Egypt, it’s too early to tell – comment by Stuart Thomson, chief economist at Ignis Asset Managment
“Asked to comment on the French Revolution, Chairman Mao famously claimed that it was “too early to tell”. The same sentiment applies to Egypt and potential contagion to other oppressive regimes in the region. However, two early implications have been the performance of commodity prices and other risk markets.
“In terms of GDP, Egypt is rather insignificant. Consequently a benign resolution of the conflict with a pro-western Government would barely produce a ripple across financial markets. Unfortunately, the geopolitical importance of Egypt is considerably greater in terms of the flow of oil through the Suez Canal. While there are alternative routes, the disruption would undoubtedly drive global uncertainty. The most disturbing tail risk would be an administration that is hostile to both America and Israel.
“It’s impossible to determine at this stage whether these tail risks will be reached, but we believe that Middle Eastern uncertainty is another demonstration of our VILE decade. This Volatile Inflation, Limited Expansion will drive global macroeconomic and financial volatility throughout the terrible teens and are a consequence of global imbalances that have been allowed to build up over the past few decades.
“The movement in commodity prices reflects the geopolitical threat to oil prices and concerns of other developing economies over the threat to their internal stability posed by higher food prices. The response to the latter threat has been to stockpile soft commodities and/or limit food exports. This will exacerbate the problem for other economies and provides a prisoners’ dilemma for emerging market economies.
“The main impetus to global commodity prices remains the negative real interest rates across emerging economies as a result of their shadowing Fed monetary policy. This in turn has accelerated global liquidity flowing through to commodity markets. There is growing pressure on central banks in developed economies, particularly the US, to halt this liquidity surge. The FOMC statement last week maintained the Fed’s dovish stance on the economy and provided further evidence that the Chairman would likely to extend quantitative easing beyond the planned end point of June.
“Ben Bernanke will attend the next round of Congressional testimonies during February and undoubtedly enjoy a more hostile reception from the elected officials reflecting the international and domestic hostility towards quantitative easing. It is both disingenuous and self-serving to blame Egyptian unrest on rising food prices as a direct consequence of Fed monetary policy given the deep underlying imbalances in the economy. Nevertheless, complaints from mercantilist emerging market economies will undoubtedly resonate over the next few months.

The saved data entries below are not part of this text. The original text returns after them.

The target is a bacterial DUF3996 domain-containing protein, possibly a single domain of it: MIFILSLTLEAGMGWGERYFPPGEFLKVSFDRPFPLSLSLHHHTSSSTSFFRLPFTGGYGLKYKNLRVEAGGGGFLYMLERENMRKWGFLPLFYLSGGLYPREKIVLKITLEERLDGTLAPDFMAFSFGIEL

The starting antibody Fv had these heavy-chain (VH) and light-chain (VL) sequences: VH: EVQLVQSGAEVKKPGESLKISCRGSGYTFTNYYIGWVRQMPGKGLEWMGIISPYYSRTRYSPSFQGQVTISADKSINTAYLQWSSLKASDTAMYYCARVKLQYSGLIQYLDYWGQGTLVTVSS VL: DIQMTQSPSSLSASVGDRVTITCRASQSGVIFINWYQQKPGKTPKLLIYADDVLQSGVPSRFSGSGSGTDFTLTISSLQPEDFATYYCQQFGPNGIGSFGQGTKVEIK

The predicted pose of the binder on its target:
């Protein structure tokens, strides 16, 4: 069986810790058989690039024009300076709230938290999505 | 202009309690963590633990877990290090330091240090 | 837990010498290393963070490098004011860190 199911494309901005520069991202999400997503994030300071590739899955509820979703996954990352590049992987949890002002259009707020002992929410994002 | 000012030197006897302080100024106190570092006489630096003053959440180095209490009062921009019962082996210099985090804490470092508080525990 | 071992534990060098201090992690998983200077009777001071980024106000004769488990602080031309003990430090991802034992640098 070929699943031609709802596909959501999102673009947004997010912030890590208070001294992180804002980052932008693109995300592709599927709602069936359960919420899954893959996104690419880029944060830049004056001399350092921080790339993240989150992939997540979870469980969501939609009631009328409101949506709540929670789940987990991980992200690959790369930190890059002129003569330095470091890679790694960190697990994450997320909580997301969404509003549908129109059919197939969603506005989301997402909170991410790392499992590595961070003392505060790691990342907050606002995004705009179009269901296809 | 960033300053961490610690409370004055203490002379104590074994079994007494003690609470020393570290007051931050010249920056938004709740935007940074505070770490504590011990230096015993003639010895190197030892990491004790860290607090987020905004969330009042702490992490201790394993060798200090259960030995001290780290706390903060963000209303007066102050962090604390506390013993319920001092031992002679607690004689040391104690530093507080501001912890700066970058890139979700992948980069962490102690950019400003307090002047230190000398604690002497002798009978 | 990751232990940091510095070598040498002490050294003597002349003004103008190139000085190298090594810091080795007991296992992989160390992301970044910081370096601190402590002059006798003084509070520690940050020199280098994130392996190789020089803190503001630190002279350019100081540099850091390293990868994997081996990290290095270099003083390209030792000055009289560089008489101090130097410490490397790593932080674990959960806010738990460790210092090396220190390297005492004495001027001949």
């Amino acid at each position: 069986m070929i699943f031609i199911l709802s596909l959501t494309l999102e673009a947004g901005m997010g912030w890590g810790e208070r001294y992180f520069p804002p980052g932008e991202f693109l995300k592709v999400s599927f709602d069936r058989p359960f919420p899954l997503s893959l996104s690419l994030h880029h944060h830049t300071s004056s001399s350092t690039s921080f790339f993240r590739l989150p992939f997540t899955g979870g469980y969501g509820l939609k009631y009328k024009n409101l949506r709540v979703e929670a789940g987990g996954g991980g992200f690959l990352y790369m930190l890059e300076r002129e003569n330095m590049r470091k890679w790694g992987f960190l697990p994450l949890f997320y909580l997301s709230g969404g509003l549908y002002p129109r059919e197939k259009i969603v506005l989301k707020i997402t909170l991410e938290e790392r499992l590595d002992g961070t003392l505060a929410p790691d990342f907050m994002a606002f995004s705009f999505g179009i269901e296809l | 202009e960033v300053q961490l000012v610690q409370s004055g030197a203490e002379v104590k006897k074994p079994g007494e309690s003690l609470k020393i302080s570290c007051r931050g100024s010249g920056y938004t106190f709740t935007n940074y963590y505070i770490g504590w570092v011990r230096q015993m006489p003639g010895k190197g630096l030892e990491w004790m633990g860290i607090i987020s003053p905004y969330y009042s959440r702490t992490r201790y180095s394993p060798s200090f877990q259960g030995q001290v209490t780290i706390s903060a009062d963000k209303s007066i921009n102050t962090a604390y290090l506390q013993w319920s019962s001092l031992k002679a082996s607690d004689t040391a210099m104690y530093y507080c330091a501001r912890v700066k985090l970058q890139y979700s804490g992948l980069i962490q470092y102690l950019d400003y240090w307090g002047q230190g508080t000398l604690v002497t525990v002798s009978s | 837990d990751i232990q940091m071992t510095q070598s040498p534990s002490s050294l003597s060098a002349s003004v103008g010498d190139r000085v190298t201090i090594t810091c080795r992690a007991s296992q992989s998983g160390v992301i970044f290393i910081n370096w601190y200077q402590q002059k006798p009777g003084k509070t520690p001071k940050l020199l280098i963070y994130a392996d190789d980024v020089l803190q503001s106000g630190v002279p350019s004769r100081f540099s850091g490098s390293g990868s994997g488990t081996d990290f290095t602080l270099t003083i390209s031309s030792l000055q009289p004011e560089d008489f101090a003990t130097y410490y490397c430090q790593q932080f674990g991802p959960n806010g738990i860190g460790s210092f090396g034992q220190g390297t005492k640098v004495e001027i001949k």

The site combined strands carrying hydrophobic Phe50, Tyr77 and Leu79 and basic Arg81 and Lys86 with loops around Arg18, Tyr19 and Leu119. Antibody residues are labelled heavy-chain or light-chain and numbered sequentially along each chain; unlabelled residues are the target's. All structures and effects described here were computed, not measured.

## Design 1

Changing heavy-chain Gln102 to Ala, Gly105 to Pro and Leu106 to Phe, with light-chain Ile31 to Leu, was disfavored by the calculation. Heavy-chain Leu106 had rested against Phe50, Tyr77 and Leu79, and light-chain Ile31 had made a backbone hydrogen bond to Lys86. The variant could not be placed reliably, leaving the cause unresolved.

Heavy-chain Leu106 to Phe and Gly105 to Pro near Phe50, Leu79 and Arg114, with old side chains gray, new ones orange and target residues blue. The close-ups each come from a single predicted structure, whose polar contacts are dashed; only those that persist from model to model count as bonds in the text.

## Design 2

“We expect the US economy to accelerate over this period. Friday’s preliminary fourth quarter GDP data was optically strong, but in a deleveraging environment nominal growth is more important than real GDP growth. Real GDP grew by 3.2% annualised during the fourth quarter after growth of 1.7% and 2.6% respectively in the second and third quarters. The major positives were consumer expenditure and real final sales, which grew by 4.4% and 7.1% respectively.”
These are the views of the author and do not necessarily reflect those of Ignis Asset Management.